• _INFORMATION SHOWN_
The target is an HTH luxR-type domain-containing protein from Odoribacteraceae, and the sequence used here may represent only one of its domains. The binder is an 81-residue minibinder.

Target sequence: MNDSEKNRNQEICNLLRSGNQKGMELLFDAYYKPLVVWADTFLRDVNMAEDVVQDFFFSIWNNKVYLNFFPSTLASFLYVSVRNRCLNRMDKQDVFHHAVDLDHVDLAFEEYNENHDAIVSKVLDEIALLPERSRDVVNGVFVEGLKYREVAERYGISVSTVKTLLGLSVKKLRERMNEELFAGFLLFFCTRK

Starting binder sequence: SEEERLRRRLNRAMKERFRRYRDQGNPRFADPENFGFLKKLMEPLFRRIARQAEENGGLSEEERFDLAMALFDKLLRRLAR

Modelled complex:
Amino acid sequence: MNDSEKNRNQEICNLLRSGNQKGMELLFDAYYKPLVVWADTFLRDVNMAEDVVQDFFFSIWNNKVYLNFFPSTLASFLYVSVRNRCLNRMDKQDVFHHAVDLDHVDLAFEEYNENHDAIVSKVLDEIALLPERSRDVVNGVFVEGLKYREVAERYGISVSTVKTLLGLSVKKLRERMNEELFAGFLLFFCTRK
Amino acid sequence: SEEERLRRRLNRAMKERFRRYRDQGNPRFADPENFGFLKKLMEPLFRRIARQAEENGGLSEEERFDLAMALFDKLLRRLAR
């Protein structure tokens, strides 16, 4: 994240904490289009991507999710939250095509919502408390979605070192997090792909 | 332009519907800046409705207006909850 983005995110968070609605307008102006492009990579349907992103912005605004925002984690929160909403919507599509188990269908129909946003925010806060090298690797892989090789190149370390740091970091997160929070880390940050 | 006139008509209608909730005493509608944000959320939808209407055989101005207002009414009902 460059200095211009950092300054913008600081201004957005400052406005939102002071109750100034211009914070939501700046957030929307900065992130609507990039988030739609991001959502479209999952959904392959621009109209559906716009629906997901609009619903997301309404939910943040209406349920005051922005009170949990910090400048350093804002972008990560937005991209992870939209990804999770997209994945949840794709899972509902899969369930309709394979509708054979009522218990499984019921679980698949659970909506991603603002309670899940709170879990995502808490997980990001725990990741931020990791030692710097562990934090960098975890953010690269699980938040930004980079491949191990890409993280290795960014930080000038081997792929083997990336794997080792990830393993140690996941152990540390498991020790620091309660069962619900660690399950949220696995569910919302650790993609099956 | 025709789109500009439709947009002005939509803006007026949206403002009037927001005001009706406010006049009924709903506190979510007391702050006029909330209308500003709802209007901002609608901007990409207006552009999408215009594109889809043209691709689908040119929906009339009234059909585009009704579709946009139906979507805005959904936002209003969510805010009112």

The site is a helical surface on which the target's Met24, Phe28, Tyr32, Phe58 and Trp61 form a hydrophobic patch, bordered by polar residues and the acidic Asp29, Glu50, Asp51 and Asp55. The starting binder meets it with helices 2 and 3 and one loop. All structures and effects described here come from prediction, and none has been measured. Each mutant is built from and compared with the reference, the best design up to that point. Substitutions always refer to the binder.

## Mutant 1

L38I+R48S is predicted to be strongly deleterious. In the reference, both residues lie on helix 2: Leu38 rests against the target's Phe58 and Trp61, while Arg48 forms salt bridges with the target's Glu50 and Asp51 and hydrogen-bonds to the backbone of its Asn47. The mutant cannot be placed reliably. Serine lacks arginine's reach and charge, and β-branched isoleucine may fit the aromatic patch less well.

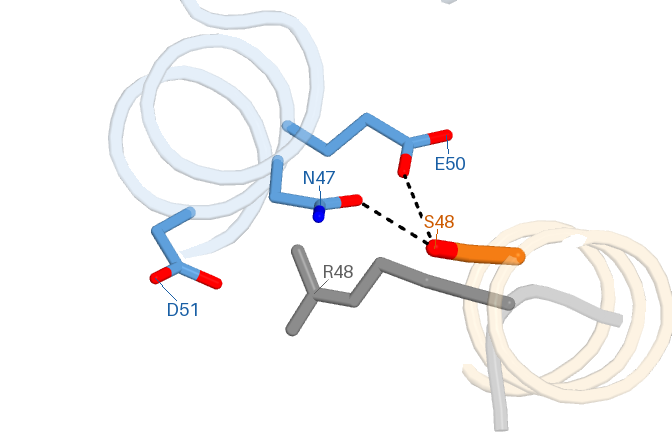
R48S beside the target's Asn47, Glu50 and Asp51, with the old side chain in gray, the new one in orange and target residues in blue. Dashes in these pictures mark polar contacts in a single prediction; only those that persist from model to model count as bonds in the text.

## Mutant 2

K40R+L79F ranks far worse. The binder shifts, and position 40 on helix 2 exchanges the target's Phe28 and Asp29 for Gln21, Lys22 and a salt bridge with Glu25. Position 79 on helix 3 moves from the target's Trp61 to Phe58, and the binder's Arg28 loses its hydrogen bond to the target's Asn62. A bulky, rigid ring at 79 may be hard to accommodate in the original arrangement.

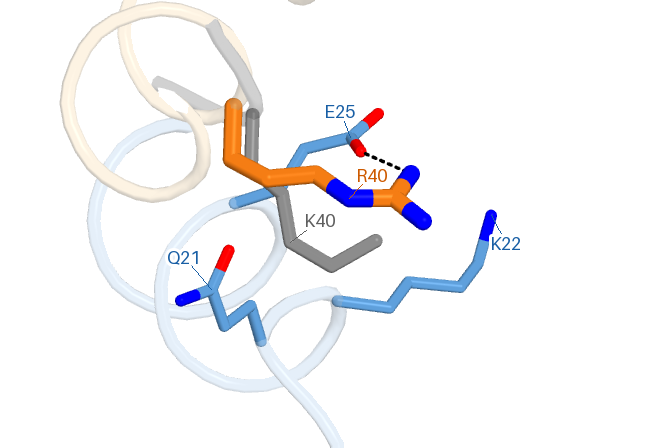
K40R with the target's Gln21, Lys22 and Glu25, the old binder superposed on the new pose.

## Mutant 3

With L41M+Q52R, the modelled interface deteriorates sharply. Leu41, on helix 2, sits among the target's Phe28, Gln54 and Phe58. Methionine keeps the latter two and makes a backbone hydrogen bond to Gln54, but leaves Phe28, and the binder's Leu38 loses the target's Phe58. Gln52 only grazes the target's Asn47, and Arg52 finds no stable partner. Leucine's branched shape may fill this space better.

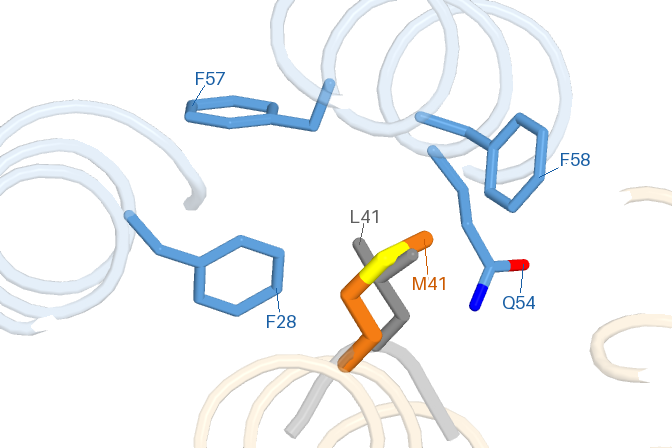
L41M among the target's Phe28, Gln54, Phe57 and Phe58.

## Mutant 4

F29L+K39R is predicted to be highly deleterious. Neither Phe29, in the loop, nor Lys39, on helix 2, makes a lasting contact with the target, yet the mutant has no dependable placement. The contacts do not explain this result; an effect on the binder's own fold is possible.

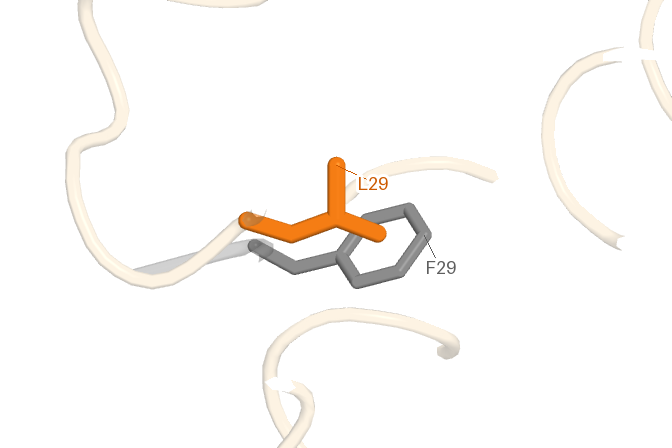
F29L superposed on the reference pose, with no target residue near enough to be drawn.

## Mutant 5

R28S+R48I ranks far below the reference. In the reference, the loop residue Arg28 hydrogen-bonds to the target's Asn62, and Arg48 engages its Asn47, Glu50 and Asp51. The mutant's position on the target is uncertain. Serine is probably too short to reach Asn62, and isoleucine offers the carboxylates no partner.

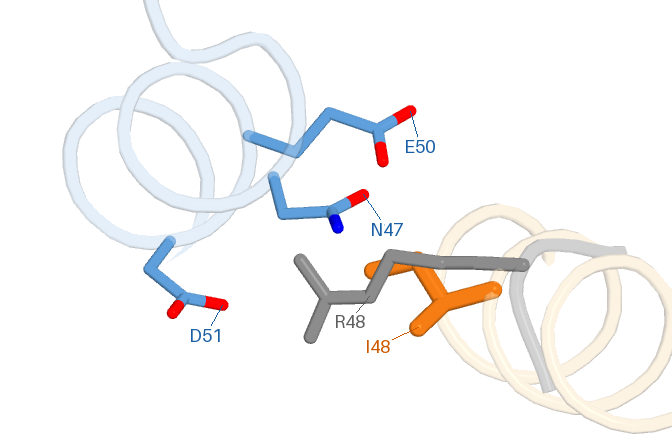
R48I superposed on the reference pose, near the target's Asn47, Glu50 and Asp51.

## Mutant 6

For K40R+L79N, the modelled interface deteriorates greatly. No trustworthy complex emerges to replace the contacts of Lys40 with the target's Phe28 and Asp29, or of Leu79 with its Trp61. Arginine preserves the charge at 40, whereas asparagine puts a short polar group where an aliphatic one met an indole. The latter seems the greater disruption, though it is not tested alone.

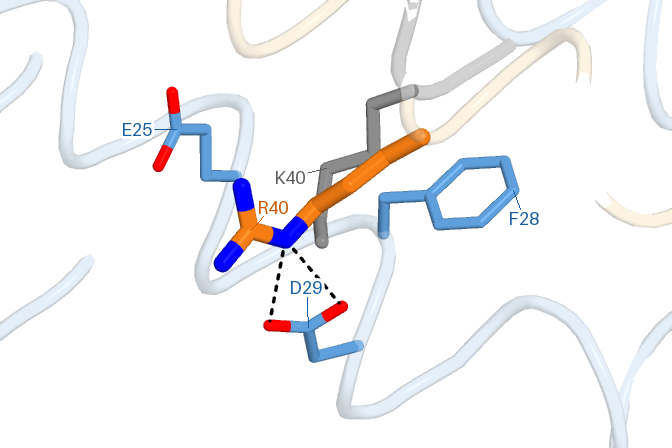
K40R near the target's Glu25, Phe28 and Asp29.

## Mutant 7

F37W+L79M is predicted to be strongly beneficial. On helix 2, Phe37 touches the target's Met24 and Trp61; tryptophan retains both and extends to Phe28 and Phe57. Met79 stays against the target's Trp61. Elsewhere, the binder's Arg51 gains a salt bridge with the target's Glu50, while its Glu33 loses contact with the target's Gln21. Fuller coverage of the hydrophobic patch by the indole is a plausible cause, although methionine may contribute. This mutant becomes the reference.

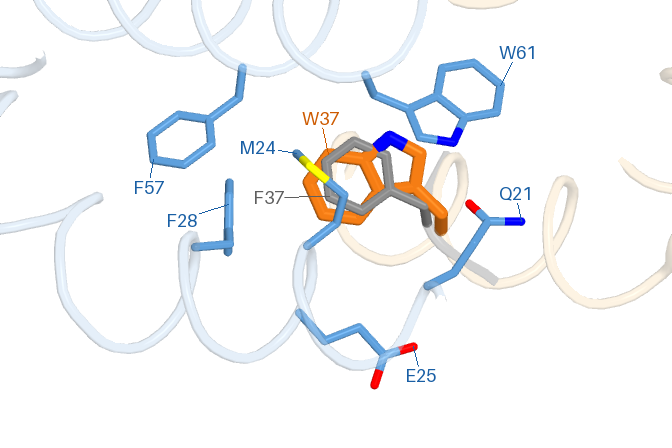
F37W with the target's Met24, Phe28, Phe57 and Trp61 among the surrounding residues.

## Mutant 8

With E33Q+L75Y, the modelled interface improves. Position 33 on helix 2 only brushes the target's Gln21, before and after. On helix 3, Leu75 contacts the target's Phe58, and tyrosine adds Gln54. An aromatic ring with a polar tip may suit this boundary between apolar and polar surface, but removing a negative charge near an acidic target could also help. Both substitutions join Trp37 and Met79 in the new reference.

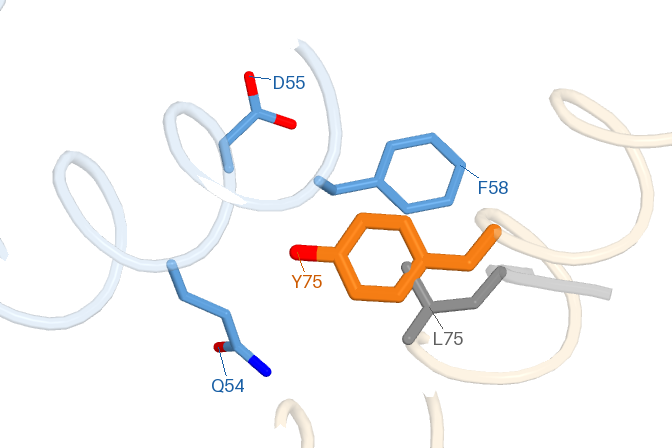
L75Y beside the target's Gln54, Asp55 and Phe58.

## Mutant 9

• _ASSIGNMENT_
Pull every line containing the word "interface" out of the material and copy it.

• _SOLUTION BELOW_
With L41M+Q52R, the modelled interface deteriorates sharply. Leu41, on helix 2, sits among the target's Phe28, Gln54 and Phe58. Methionine keeps the latter two and makes a backbone hydrogen bond to Gln54, but leaves Phe28, and the binder's Leu38 loses the target's Phe58. Gln52 only grazes the target's Asn47, and Arg52 finds no stable partner. Leucine's branched shape may fill this space better.
For K40R+L79N, the modelled interface deteriorates greatly. No trustworthy complex emerges to replace the contacts of Lys40 with the target's Phe28 and Asp29, or of Leu79 with its Trp61. Arginine preserves the charge at 40, whereas asparagine puts a short polar group where an aliphatic one met an indole. The latter seems the greater disruption, though it is not tested alone.
With E33Q+L75Y, the modelled interface improves. Position 33 on helix 2 only brushes the target's Gln21, before and after. On helix 3, Leu75 contacts the target's Phe58, and tyrosine adds Gln54. An aromatic ring with a polar tip may suit this boundary between apolar and polar surface, but removing a negative charge near an acidic target could also help. Both substitutions join Trp37 and Met79 in the new reference.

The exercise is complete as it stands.